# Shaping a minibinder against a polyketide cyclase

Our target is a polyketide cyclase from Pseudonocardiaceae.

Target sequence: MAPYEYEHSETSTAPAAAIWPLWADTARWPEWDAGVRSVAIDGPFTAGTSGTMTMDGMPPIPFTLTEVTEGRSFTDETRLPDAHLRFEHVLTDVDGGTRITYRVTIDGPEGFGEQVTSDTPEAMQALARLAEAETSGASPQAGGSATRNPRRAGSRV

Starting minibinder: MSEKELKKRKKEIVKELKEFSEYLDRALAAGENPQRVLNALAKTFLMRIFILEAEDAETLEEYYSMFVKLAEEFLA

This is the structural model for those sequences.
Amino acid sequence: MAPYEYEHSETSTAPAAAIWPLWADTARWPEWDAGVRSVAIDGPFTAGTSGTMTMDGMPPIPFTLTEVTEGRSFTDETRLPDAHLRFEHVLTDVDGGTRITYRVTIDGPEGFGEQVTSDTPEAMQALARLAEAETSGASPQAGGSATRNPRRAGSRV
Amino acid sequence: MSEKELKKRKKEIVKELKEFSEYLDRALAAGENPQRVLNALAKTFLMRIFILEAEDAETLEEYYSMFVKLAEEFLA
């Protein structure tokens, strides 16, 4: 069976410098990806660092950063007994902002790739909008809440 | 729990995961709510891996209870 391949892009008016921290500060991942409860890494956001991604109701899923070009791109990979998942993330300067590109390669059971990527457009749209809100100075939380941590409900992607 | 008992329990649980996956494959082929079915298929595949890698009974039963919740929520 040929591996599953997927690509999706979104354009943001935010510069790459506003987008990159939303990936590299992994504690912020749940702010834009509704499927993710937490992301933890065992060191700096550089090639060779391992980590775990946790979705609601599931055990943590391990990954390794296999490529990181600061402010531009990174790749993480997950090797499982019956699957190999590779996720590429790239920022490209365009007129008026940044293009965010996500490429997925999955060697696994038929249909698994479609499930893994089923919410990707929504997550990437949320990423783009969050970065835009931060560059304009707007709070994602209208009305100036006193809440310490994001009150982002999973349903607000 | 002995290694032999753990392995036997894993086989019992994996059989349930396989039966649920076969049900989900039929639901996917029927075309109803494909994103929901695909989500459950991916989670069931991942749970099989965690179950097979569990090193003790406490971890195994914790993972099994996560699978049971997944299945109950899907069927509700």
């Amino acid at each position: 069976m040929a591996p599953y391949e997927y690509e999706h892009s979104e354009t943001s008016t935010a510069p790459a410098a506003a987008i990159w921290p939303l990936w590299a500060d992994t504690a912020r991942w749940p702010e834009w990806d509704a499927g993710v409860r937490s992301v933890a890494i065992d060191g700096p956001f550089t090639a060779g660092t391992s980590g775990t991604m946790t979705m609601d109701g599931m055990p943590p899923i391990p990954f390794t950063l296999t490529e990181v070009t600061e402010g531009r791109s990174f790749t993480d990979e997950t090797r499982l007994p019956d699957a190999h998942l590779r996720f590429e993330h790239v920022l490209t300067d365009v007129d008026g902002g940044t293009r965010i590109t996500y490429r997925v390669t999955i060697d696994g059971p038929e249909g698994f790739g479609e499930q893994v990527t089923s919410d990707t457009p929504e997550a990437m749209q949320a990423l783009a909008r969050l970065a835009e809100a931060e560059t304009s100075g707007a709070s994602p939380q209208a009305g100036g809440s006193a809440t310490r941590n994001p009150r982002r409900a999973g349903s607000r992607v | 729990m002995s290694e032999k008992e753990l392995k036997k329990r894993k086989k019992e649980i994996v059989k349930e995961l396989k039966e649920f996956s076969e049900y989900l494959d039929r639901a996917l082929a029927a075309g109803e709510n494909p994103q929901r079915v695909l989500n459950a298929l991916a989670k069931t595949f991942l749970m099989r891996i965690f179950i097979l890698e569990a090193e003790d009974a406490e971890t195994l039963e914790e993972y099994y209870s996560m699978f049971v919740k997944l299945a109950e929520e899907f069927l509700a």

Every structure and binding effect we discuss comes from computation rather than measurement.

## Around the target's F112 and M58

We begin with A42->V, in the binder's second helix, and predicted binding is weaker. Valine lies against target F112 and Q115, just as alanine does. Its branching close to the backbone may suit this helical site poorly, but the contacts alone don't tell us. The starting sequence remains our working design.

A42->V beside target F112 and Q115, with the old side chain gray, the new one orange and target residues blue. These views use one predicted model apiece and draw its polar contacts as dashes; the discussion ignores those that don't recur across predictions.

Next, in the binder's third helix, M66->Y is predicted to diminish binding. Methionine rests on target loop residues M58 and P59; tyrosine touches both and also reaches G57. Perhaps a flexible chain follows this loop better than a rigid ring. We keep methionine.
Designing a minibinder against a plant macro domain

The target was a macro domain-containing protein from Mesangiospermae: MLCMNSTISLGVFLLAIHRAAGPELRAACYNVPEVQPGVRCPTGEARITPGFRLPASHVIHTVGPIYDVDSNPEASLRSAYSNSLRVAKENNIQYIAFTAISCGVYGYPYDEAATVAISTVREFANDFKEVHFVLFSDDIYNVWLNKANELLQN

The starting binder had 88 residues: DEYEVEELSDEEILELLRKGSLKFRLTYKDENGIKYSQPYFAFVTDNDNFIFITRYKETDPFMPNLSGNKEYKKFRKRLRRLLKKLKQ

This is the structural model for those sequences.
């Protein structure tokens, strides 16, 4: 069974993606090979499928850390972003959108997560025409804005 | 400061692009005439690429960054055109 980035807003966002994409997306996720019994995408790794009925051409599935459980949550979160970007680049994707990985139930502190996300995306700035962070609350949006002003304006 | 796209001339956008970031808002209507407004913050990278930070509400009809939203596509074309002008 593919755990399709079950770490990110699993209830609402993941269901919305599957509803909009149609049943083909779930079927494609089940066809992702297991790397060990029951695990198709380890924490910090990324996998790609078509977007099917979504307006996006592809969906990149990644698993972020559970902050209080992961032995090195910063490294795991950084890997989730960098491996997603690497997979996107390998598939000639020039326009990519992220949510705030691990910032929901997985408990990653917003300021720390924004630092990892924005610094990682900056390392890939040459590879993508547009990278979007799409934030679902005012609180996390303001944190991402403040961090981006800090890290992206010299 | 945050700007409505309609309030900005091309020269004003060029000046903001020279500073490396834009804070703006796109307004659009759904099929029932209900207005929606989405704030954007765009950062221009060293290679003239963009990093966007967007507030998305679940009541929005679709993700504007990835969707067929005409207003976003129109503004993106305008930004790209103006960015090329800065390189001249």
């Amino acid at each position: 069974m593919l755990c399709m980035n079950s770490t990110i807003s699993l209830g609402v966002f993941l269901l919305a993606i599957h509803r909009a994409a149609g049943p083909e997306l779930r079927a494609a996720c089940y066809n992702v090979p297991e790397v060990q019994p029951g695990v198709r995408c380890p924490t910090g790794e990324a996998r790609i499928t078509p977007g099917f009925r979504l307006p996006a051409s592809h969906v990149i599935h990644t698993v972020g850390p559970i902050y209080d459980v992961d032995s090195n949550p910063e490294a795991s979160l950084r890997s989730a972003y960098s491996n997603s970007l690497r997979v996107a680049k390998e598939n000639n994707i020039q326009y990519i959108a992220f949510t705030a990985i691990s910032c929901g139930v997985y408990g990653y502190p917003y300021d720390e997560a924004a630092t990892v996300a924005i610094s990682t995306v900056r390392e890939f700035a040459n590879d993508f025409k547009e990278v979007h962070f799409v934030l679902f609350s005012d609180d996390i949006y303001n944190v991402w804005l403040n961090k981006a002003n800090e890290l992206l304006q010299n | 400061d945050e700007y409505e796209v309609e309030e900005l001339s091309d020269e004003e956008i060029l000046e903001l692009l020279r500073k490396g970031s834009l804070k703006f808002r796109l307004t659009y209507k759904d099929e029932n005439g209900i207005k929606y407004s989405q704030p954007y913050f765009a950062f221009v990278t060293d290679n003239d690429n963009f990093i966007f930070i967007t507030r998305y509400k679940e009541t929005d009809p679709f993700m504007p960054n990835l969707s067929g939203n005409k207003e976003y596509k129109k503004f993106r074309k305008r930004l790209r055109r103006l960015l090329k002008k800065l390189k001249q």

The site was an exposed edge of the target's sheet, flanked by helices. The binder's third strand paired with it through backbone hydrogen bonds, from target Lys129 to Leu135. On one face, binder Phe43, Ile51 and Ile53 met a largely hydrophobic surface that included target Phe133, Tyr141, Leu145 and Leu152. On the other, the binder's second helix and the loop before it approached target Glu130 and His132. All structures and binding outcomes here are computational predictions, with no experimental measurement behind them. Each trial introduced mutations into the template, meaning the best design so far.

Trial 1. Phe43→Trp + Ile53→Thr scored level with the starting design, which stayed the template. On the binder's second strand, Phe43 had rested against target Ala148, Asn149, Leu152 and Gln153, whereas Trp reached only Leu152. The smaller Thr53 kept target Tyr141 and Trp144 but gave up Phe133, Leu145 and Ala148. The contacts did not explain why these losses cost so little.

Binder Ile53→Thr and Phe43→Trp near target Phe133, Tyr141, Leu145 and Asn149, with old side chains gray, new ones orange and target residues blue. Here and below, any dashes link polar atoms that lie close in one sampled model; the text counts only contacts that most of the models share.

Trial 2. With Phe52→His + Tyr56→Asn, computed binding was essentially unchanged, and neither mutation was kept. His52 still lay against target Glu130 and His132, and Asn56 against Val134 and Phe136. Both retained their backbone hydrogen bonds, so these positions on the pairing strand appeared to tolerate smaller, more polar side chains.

TASK PROMPT: A verbatim transcription is required of the lines from the one with "Trial 1. Phe43→Trp" through the final line of the entries above, and of nothing else.

RESPONSE:
Trial 1. Phe43→Trp + Ile53→Thr scored level with the starting design, which stayed the template. On the binder's second strand, Phe43 had rested against target Ala148, Asn149, Leu152 and Gln153, whereas Trp reached only Leu152. The smaller Thr53 kept target Tyr141 and Trp144 but gave up Phe133, Leu145 and Ala148. The contacts did not explain why these losses cost so little.

Binder Ile53→Thr and Phe43→Trp near target Phe133, Tyr141, Leu145 and Asn149, with old side chains gray, new ones orange and target residues blue. Here and below, any dashes link polar atoms that lie close in one sampled model; the text counts only contacts that most of the models share.

Trial 2. With Phe52→His + Tyr56→Asn, computed binding was essentially unchanged, and neither mutation was kept. His52 still lay against target Glu130 and His132, and Asn56 against Val134 and Phe136. Both retained their backbone hydrogen bonds, so these positions on the pairing strand appeared to tolerate smaller, more polar side chains.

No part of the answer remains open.